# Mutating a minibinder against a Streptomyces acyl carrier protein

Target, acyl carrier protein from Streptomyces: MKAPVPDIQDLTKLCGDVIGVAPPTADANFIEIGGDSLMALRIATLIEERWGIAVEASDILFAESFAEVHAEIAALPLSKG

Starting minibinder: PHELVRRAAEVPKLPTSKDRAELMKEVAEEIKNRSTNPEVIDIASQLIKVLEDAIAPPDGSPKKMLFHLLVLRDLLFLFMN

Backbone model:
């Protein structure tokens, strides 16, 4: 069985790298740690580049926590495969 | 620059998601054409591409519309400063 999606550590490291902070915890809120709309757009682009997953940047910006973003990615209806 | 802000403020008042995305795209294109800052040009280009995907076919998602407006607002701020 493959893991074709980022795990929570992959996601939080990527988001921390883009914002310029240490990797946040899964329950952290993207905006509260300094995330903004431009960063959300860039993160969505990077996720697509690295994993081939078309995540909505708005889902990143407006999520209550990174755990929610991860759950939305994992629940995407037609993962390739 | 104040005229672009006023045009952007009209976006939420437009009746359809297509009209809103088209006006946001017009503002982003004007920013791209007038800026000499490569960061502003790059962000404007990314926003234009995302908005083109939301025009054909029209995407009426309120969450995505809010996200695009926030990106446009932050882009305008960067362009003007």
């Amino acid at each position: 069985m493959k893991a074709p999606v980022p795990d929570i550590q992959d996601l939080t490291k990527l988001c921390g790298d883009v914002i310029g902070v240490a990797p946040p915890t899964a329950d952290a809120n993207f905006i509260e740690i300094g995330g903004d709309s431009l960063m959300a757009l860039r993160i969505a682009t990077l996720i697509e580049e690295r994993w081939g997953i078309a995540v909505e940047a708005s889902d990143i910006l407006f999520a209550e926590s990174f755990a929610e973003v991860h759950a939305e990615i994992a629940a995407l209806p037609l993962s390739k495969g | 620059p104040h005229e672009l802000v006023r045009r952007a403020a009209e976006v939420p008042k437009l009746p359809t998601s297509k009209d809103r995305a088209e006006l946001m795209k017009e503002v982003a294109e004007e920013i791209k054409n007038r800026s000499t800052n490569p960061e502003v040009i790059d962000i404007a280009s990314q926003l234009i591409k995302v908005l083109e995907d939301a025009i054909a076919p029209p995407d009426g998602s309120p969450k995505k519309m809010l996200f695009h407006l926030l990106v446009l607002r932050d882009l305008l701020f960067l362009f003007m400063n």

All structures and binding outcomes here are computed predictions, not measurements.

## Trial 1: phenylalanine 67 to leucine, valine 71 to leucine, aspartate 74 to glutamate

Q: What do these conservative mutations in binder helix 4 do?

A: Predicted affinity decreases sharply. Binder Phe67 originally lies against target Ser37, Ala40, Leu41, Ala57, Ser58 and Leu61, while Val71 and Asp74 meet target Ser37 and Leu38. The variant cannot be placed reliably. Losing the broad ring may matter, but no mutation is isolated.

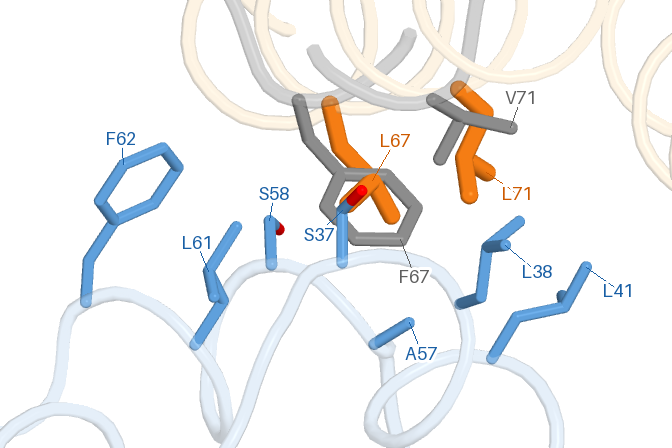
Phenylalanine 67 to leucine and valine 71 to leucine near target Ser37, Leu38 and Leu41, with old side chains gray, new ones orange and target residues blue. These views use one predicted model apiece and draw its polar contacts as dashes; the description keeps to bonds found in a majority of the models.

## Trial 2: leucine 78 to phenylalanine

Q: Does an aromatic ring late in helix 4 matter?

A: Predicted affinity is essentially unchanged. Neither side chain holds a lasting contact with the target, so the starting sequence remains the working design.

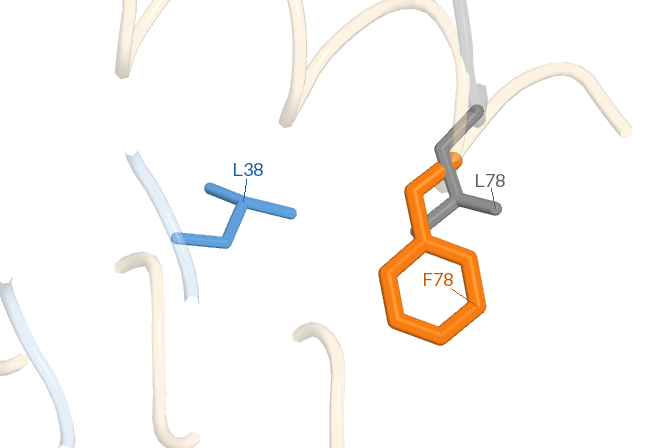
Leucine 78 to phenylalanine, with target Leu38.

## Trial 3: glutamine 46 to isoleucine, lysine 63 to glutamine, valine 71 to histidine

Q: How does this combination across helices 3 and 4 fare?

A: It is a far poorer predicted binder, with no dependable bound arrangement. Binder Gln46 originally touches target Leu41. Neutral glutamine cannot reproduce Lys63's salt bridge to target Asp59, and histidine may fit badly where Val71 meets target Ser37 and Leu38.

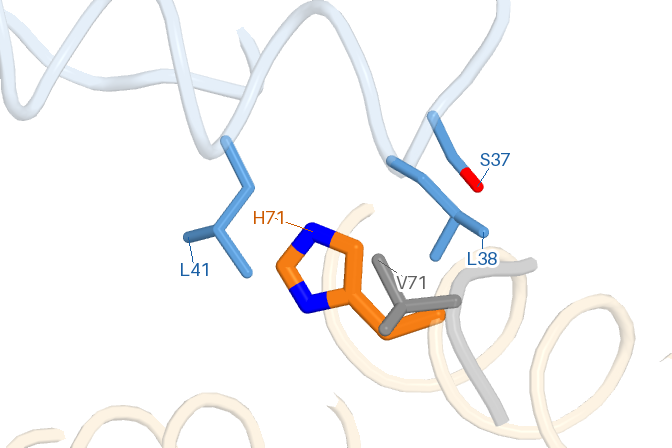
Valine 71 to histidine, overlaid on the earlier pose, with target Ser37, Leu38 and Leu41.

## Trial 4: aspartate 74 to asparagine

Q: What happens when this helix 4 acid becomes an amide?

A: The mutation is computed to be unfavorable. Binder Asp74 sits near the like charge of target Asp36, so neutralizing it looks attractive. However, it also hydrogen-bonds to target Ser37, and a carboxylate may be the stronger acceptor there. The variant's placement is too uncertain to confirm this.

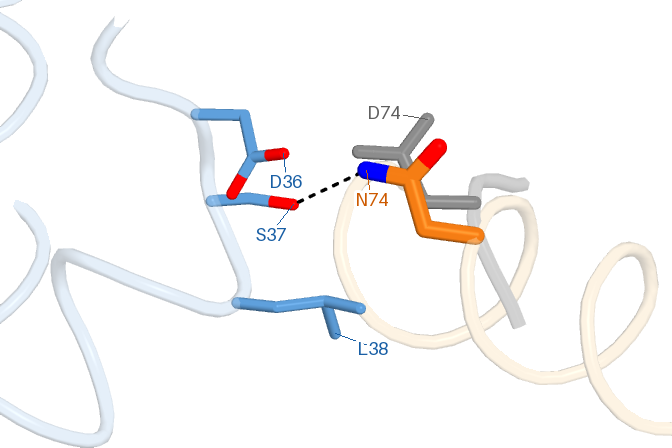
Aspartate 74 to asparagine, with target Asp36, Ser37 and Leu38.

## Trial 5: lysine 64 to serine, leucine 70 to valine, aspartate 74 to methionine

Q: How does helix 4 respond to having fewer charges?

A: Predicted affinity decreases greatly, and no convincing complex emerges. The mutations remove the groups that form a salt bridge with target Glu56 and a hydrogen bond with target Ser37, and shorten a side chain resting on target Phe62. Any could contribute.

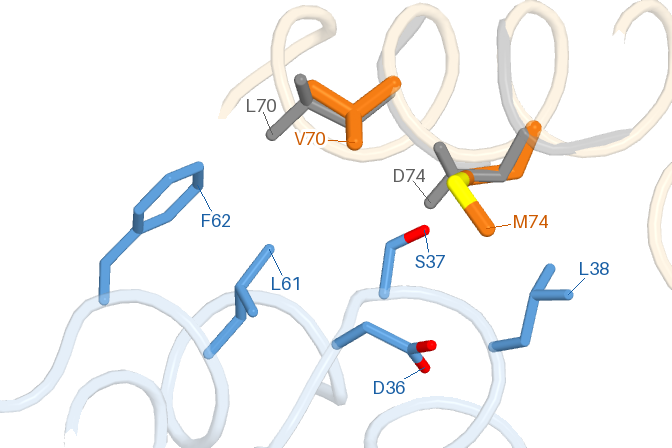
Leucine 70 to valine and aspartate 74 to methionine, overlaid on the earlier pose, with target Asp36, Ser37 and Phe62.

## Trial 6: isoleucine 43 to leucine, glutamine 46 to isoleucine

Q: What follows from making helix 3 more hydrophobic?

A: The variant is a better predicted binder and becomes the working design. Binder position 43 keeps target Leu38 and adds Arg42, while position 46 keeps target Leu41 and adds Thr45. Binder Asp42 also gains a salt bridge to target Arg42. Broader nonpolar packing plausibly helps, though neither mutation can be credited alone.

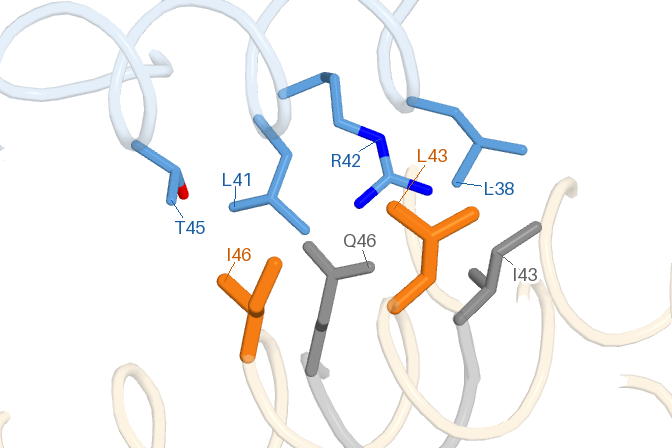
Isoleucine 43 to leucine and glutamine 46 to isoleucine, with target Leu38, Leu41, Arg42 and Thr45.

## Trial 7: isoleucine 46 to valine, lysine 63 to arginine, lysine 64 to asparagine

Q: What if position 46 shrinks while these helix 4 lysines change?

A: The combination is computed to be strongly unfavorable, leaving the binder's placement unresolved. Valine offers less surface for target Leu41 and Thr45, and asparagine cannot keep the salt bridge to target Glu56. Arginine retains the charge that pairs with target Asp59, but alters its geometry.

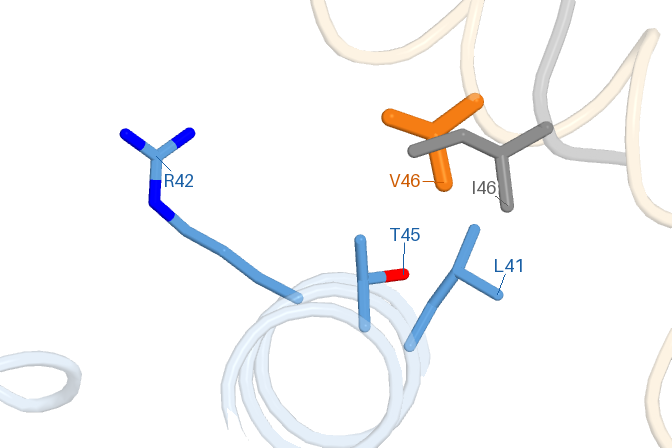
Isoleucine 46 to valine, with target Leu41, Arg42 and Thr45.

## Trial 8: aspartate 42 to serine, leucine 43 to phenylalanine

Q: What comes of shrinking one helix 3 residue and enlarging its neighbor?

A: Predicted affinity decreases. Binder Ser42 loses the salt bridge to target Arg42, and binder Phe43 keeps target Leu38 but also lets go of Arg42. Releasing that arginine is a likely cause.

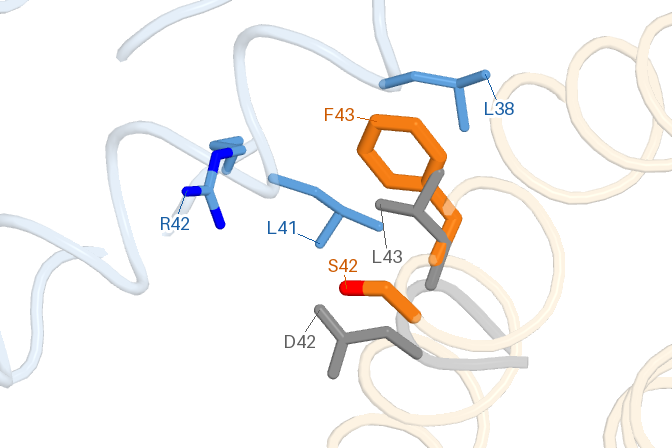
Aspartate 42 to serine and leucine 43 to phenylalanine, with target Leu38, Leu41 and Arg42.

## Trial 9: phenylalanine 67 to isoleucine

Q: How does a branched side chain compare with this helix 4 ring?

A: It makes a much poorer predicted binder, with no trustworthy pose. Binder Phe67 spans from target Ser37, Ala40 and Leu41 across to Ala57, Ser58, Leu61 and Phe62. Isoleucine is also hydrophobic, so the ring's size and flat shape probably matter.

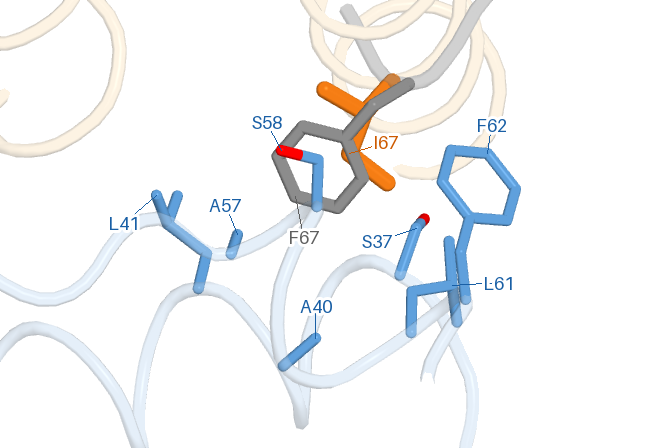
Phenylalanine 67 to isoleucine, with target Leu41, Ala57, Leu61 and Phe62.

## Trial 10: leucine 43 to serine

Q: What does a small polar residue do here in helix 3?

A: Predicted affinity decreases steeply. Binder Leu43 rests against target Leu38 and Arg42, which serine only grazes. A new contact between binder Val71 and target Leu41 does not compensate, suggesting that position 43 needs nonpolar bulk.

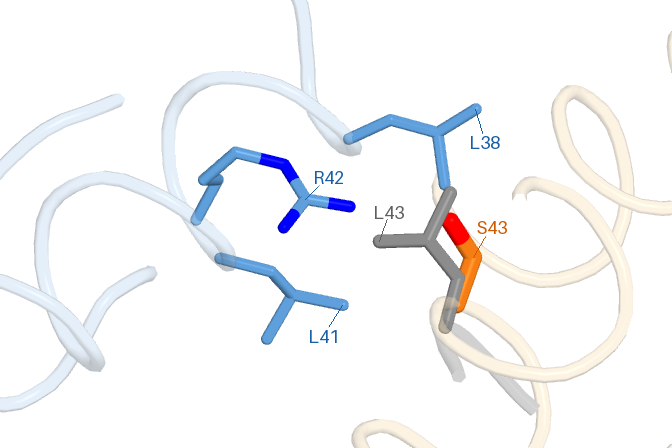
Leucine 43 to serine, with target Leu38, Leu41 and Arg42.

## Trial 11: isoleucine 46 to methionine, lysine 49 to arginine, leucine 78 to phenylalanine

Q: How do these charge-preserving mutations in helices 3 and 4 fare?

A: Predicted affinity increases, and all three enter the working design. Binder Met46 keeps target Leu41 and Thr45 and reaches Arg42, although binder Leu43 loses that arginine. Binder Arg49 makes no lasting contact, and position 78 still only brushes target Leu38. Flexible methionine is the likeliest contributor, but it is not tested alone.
▬▬▬▬▬▬▬▬▬▬
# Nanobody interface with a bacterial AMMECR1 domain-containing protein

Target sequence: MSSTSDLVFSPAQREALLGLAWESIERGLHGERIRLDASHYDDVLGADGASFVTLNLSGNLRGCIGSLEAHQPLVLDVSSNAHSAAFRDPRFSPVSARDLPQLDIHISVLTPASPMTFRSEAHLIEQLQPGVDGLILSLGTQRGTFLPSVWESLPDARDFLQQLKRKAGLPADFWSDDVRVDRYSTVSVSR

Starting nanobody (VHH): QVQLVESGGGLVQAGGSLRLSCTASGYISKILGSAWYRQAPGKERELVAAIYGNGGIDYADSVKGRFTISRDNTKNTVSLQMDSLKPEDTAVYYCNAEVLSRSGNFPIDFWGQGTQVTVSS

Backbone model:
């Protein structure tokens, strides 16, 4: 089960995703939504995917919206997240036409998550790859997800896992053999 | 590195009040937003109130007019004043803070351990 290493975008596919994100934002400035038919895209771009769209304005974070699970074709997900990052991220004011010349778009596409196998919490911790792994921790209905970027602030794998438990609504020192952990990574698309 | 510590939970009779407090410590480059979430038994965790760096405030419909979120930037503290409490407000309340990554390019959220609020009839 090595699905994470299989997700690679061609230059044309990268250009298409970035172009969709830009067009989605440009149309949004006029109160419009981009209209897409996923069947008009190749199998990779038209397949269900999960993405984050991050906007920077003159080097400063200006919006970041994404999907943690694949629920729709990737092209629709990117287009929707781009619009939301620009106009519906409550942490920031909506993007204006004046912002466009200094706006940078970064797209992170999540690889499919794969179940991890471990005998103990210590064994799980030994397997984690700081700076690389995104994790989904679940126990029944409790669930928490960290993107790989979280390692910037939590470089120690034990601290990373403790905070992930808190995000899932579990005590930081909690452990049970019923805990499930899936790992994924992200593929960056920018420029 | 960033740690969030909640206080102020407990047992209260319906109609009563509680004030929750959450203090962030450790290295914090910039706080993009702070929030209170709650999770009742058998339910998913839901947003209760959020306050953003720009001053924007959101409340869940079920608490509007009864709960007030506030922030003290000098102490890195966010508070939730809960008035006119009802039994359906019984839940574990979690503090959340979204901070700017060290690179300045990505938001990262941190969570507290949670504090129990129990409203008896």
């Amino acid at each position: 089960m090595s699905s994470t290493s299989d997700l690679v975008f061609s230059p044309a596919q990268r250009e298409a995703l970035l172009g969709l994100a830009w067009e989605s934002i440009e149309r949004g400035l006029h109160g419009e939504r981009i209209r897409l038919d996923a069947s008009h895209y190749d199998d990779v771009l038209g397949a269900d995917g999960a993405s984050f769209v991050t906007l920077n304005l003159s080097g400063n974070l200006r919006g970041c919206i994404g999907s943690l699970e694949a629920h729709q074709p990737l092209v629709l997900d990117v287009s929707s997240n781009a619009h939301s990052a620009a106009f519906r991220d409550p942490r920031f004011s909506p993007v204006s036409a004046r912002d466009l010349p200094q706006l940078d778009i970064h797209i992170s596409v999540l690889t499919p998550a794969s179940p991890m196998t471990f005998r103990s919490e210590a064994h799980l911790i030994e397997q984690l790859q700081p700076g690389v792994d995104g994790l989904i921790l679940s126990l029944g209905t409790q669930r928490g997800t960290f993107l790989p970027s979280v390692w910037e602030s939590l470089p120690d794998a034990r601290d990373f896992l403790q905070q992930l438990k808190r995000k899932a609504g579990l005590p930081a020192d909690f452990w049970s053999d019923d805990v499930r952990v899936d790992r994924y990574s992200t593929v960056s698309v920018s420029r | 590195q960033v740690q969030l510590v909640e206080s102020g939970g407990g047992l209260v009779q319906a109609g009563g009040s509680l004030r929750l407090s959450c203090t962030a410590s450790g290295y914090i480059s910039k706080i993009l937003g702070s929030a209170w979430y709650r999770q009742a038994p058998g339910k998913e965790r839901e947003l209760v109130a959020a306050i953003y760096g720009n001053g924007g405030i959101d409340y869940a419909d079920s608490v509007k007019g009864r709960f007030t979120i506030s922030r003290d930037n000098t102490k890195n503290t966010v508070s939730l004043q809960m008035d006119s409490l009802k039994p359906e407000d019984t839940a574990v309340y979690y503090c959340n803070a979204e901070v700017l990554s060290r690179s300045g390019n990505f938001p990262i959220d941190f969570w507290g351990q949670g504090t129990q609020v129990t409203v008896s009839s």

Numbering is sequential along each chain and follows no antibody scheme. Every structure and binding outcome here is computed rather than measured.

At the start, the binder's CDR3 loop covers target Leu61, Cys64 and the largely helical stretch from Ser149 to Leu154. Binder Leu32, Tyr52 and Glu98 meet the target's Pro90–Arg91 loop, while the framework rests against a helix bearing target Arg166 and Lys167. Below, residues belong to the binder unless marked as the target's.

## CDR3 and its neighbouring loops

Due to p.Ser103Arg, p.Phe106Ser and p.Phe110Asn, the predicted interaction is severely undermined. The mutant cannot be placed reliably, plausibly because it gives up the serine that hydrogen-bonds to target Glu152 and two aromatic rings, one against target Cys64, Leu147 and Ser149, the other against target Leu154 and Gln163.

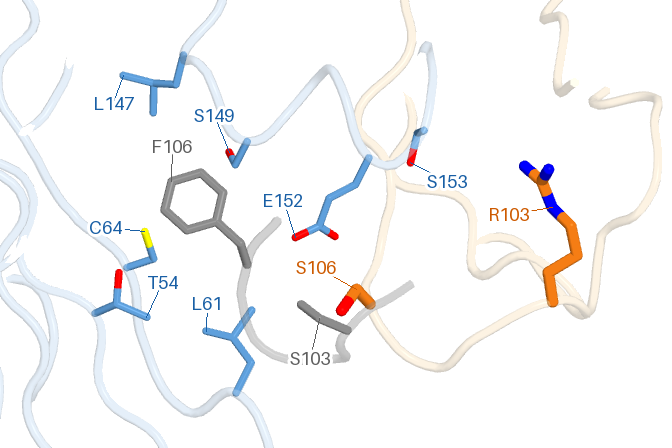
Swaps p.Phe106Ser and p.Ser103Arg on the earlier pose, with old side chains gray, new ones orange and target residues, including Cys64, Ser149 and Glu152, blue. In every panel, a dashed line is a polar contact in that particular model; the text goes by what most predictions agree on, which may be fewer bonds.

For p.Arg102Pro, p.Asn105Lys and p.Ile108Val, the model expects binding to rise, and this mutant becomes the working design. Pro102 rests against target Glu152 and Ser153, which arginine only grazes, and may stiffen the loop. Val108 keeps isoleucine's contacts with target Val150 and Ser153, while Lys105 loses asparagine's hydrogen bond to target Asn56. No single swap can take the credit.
▬▬▬▬▬▬▬▬▬▬
## Problem description:
The answer is the lines above between the line holding "Isoleucine 43 to leucine and" and the line holding "Q: What if position", inclusive, each written out exactly, and no others.

## Task result:
Isoleucine 43 to leucine and glutamine 46 to isoleucine, with target Leu38, Leu41, Arg42 and Thr45.

## Trial 7: isoleucine 46 to valine, lysine 63 to arginine, lysine 64 to asparagine

Q: What if position 46 shrinks while these helix 4 lysines change?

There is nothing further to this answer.